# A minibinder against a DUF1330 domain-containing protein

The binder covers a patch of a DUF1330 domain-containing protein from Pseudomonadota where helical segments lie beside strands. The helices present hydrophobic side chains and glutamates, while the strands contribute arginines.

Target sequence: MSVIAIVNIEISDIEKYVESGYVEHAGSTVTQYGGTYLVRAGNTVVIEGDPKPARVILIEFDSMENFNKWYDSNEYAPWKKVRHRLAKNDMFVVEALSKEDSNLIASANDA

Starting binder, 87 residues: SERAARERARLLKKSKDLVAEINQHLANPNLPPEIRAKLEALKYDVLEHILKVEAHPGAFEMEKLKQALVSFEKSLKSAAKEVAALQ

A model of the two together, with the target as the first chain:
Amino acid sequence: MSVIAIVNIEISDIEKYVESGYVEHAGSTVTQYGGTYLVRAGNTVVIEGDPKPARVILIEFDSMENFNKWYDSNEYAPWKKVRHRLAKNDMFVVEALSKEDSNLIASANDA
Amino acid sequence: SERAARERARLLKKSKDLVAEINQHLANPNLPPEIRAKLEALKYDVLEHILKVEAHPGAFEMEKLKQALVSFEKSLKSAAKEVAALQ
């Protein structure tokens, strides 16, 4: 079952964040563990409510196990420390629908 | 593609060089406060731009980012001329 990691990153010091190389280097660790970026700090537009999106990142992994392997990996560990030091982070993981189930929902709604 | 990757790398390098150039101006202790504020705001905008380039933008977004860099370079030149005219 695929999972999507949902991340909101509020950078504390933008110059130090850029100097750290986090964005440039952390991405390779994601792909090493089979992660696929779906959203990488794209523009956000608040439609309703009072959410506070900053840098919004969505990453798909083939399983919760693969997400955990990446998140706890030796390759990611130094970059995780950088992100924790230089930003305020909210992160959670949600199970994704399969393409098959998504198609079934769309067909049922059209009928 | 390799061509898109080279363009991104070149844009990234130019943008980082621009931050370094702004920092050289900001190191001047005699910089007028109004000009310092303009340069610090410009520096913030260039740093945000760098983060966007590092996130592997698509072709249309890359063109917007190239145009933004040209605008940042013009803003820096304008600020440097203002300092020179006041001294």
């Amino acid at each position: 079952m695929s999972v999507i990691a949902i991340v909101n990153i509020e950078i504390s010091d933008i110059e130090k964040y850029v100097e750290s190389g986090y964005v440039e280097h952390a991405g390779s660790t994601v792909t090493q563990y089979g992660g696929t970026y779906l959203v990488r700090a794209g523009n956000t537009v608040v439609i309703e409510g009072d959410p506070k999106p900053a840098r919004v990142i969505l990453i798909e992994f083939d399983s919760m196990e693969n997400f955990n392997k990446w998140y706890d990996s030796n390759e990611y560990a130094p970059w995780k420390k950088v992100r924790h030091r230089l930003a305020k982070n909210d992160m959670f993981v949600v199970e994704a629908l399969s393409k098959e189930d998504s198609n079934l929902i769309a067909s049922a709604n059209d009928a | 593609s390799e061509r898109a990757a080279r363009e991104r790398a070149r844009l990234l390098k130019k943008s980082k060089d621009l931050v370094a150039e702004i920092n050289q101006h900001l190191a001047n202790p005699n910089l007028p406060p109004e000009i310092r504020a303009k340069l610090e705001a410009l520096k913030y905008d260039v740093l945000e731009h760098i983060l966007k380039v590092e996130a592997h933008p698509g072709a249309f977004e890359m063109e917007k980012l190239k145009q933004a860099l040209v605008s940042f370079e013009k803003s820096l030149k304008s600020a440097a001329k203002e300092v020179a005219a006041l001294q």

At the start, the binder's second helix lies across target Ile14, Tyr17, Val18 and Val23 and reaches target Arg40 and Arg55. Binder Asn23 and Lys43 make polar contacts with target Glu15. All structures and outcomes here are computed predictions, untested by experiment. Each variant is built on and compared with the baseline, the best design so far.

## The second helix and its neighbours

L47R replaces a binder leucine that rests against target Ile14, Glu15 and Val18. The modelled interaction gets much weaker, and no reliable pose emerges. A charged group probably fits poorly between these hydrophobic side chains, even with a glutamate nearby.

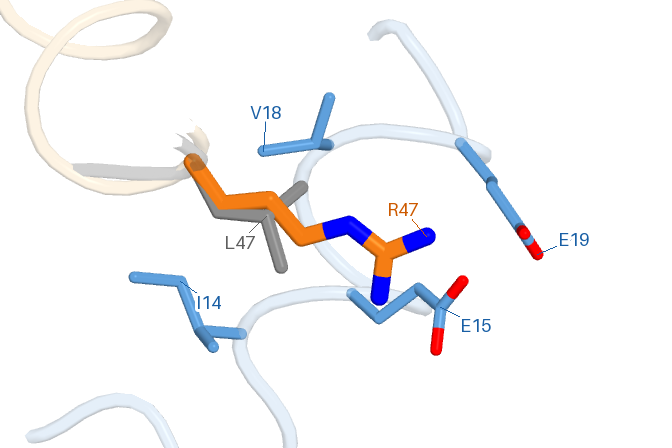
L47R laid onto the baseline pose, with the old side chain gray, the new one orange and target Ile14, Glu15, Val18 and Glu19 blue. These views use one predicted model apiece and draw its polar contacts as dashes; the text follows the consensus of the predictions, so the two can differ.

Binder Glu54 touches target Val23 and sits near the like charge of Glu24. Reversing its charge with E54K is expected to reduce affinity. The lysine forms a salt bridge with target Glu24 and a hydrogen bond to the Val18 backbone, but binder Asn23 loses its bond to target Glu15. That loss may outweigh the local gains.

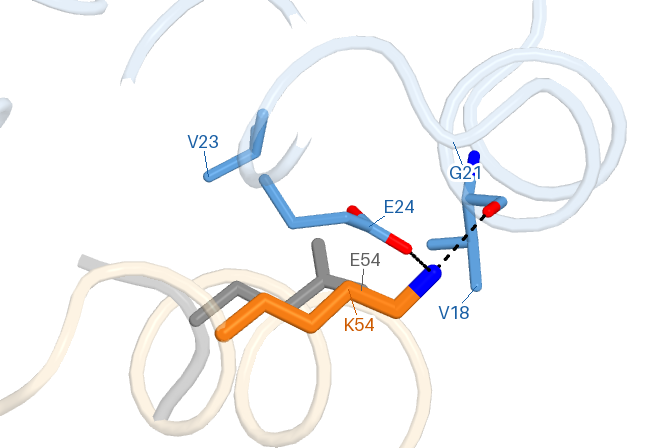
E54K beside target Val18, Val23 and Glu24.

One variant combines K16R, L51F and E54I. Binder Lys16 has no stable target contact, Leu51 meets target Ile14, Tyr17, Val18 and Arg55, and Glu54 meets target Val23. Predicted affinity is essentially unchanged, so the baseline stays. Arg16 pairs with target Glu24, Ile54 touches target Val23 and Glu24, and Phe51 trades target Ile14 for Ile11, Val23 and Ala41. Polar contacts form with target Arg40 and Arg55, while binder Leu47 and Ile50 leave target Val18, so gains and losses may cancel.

_Problem to solve_
Retype the listing exactly. Leave out its pictures.

_Response box_
# A minibinder against a DUF1330 domain-containing protein

The binder covers a patch of a DUF1330 domain-containing protein from Pseudomonadota where helical segments lie beside strands. The helices present hydrophobic side chains and glutamates, while the strands contribute arginines.

Target sequence: MSVIAIVNIEISDIEKYVESGYVEHAGSTVTQYGGTYLVRAGNTVVIEGDPKPARVILIEFDSMENFNKWYDSNEYAPWKKVRHRLAKNDMFVVEALSKEDSNLIASANDA

Starting binder, 87 residues: SERAARERARLLKKSKDLVAEINQHLANPNLPPEIRAKLEALKYDVLEHILKVEAHPGAFEMEKLKQALVSFEKSLKSAAKEVAALQ

A model of the two together, with the target as the first chain:
Amino acid sequence: MSVIAIVNIEISDIEKYVESGYVEHAGSTVTQYGGTYLVRAGNTVVIEGDPKPARVILIEFDSMENFNKWYDSNEYAPWKKVRHRLAKNDMFVVEALSKEDSNLIASANDA
Amino acid sequence: SERAARERARLLKKSKDLVAEINQHLANPNLPPEIRAKLEALKYDVLEHILKVEAHPGAFEMEKLKQALVSFEKSLKSAAKEVAALQ
């Protein structure tokens, strides 16, 4: 079952964040563990409510196990420390629908 | 593609060089406060731009980012001329 990691990153010091190389280097660790970026700090537009999106990142992994392997990996560990030091982070993981189930929902709604 | 990757790398390098150039101006202790504020705001905008380039933008977004860099370079030149005219 695929999972999507949902991340909101509020950078504390933008110059130090850029100097750290986090964005440039952390991405390779994601792909090493089979992660696929779906959203990488794209523009956000608040439609309703009072959410506070900053840098919004969505990453798909083939399983919760693969997400955990990446998140706890030796390759990611130094970059995780950088992100924790230089930003305020909210992160959670949600199970994704399969393409098959998504198609079934769309067909049922059209009928 | 390799061509898109080279363009991104070149844009990234130019943008980082621009931050370094702004920092050289900001190191001047005699910089007028109004000009310092303009340069610090410009520096913030260039740093945000760098983060966007590092996130592997698509072709249309890359063109917007190239145009933004040209605008940042013009803003820096304008600020440097203002300092020179006041001294």
């Amino acid at each position: 079952m695929s999972v999507i990691a949902i991340v909101n990153i509020e950078i504390s010091d933008i110059e130090k964040y850029v100097e750290s190389g986090y964005v440039e280097h952390a991405g390779s660790t994601v792909t090493q563990y089979g992660g696929t970026y779906l959203v990488r700090a794209g523009n956000t537009v608040v439609i309703e409510g009072d959410p506070k999106p900053a840098r919004v990142i969505l990453i798909e992994f083939d399983s919760m196990e693969n997400f955990n392997k990446w998140y706890d990996s030796n390759e990611y560990a130094p970059w995780k420390k950088v992100r924790h030091r230089l930003a305020k982070n909210d992160m959670f993981v949600v199970e994704a629908l399969s393409k098959e189930d998504s198609n079934l929902i769309a067909s049922a709604n059209d009928a | 593609s390799e061509r898109a990757a080279r363009e991104r790398a070149r844009l990234l390098k130019k943008s980082k060089d621009l931050v370094a150039e702004i920092n050289q101006h900001l190191a001047n202790p005699n910089l007028p406060p109004e000009i310092r504020a303009k340069l610090e705001a410009l520096k913030y905008d260039v740093l945000e731009h760098i983060l966007k380039v590092e996130a592997h933008p698509g072709a249309f977004e890359m063109e917007k980012l190239k145009q933004a860099l040209v605008s940042f370079e013009k803003s820096l030149k304008s600020a440097a001329k203002e300092v020179a005219a006041l001294q």

At the start, the binder's second helix lies across target Ile14, Tyr17, Val18 and Val23 and reaches target Arg40 and Arg55. Binder Asn23 and Lys43 make polar contacts with target Glu15. All structures and outcomes here are computed predictions, untested by experiment. Each variant is built on and compared with the baseline, the best design so far.

## The second helix and its neighbours

L47R replaces a binder leucine that rests against target Ile14, Glu15 and Val18. The modelled interaction gets much weaker, and no reliable pose emerges. A charged group probably fits poorly between these hydrophobic side chains, even with a glutamate nearby.

L47R laid onto the baseline pose, with the old side chain gray, the new one orange and target Ile14, Glu15, Val18 and Glu19 blue. These views use one predicted model apiece and draw its polar contacts as dashes; the text follows the consensus of the predictions, so the two can differ.

Binder Glu54 touches target Val23 and sits near the like charge of Glu24. Reversing its charge with E54K is expected to reduce affinity. The lysine forms a salt bridge with target Glu24 and a hydrogen bond to the Val18 backbone, but binder Asn23 loses its bond to target Glu15. That loss may outweigh the local gains.

E54K beside target Val18, Val23 and Glu24.

One variant combines K16R, L51F and E54I. Binder Lys16 has no stable target contact, Leu51 meets target Ile14, Tyr17, Val18 and Arg55, and Glu54 meets target Val23. Predicted affinity is essentially unchanged, so the baseline stays. Arg16 pairs with target Glu24, Ile54 touches target Val23 and Glu24, and Phe51 trades target Ile14 for Ile11, Val23 and Ala41. Polar contacts form with target Arg40 and Arg55, while binder Leu47 and Ile50 leave target Val18, so gains and losses may cancel.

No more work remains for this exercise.